Compressing your data
You should consider compressing your data to make maximum use of every byte in your payload.
Consider an application that needs to send 3 measurement readings, each reading is a decimal from 0 to 100, with 2 decimal places.
A typical CSV representation of this might look like this:
10.25,77.77,23.45
If transmitted as CSV, in text mode, that data would consume 17 bytes.
Consider the accuracy required
Do we really need 2 decimal places? This sounds obvious, but a really simple way to reduce the size of your data is to only transmit what you need.
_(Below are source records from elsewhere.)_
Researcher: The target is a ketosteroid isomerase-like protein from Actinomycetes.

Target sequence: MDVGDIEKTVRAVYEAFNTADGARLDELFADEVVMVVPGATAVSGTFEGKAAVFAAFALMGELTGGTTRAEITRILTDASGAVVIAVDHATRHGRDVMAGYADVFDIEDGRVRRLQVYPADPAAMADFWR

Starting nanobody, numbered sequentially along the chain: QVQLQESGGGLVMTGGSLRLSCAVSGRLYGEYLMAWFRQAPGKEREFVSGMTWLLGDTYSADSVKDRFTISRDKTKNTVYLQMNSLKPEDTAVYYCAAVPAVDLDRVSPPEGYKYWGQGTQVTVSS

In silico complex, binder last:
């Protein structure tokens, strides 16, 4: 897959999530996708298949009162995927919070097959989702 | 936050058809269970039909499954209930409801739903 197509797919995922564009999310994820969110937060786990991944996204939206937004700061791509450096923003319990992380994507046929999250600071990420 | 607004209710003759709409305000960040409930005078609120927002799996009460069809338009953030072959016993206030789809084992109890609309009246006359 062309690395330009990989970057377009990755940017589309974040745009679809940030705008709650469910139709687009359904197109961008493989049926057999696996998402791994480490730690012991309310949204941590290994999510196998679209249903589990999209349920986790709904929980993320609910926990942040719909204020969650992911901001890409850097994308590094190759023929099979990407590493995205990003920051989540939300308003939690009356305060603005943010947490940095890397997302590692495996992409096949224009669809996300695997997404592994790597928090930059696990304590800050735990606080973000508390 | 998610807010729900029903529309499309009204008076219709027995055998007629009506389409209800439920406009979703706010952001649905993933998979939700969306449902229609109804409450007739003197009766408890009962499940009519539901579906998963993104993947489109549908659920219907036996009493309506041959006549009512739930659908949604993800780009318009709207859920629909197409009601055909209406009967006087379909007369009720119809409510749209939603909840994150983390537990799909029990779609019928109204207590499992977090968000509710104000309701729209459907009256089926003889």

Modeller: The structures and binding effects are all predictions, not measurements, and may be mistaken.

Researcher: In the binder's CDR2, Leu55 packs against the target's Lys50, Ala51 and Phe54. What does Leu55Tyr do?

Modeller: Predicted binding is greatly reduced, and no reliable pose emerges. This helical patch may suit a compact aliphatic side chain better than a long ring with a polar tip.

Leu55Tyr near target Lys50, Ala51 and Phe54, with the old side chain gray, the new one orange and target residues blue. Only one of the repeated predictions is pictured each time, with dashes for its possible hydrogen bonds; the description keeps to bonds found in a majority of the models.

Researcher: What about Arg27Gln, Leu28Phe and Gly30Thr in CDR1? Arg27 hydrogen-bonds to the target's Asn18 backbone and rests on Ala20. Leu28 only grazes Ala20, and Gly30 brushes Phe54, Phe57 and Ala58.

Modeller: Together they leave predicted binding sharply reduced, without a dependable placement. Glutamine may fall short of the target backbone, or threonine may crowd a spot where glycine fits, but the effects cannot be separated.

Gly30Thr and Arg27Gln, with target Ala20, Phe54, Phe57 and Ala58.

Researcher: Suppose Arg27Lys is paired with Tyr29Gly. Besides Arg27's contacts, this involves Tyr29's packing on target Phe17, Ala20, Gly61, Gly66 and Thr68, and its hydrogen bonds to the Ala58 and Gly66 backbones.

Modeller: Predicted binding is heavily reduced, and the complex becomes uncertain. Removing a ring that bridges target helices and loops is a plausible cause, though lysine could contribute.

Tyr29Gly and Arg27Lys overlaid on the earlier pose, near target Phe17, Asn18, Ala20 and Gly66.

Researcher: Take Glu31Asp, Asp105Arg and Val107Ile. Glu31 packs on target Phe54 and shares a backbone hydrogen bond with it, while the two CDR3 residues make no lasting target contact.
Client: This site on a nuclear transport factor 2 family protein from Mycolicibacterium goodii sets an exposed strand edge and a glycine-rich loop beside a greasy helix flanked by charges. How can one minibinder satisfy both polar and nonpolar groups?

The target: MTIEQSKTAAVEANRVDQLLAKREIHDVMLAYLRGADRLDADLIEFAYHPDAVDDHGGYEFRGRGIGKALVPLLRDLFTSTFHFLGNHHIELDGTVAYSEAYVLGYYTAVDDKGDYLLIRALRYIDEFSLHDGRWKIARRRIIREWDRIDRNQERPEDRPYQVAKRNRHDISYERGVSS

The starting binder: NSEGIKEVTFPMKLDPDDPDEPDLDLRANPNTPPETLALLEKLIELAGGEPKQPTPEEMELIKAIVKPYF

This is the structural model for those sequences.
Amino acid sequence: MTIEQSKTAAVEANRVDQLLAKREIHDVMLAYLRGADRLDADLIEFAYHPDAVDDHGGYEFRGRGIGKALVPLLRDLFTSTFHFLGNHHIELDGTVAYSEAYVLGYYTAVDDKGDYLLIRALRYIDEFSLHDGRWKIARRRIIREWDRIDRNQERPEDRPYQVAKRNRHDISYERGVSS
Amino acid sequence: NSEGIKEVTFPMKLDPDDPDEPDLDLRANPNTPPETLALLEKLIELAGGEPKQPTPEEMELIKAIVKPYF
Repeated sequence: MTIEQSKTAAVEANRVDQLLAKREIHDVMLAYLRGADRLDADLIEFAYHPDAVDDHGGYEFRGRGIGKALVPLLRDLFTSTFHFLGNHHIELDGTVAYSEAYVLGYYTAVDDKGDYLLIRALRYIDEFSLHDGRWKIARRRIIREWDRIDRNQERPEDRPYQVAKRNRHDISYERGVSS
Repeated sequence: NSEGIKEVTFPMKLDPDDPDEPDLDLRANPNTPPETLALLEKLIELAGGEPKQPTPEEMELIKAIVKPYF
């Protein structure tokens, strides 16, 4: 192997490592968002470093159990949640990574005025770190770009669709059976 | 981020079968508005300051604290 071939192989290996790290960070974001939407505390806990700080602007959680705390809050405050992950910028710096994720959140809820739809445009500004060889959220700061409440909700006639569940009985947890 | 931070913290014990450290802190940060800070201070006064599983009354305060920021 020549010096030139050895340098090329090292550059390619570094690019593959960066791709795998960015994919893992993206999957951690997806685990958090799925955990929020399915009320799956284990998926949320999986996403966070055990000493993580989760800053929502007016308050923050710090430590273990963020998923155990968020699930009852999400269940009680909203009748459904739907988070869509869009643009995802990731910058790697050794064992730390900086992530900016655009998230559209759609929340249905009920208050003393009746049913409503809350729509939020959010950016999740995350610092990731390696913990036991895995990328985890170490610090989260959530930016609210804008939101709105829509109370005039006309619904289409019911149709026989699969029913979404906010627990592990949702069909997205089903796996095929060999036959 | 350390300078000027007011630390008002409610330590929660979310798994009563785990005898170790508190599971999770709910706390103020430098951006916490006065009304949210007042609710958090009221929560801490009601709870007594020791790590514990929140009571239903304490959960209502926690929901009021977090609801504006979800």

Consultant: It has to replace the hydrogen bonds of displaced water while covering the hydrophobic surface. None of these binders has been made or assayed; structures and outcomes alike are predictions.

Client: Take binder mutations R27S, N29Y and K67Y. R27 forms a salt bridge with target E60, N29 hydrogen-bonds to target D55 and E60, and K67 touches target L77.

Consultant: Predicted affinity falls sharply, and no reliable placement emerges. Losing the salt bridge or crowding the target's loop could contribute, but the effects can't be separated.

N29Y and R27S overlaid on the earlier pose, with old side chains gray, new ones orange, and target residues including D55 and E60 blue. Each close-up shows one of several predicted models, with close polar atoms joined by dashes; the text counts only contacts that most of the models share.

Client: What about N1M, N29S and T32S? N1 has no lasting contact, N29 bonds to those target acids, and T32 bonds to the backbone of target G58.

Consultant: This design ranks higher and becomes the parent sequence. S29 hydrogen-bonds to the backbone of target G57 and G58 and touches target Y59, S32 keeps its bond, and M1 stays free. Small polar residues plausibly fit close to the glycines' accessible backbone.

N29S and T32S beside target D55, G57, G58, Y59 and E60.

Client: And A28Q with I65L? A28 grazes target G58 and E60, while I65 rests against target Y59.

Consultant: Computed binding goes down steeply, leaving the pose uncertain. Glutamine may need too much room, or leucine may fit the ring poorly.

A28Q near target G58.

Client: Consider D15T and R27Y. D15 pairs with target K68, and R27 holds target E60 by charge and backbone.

Let's consider that we can live with only 1 d.p:
10.3,77.8,23.5
That's reduced the payload to 14 bytes.
Binary mode
Now let's convert our measurements to integers by multiplying by 10:
103,778,235
(that's saved another 3 bytes, and we're still in text mode - and we could go further by removing the delimiters).
Each measurement now requires an integer range of 0-1000. 1000 in hex is 0x3e8, so we need a 10-bit field to store each measurement.
The table below shows how you could bit-pack these 10-bit fields into 8-bit bytes.
A | A | A | A | A | A | A | A |
A | A | B | B | B | B | B | B |
B | B | B | B | C | C | C | C |
C | C | C | C | C | C | - | - |
Using bitwise operators:
Measurement A = (byte[0] << 2) + (byte[1] >> 6)
Measurement B = ( (byte[1] & 0x3F) << 4 ) + ( byte[2] >> 4 )
Measurement C = ( (byte[2] & 0x0F) << 6 ) + ( byte[3] >> 2 )
The same data is now consuming less than 4 bytes!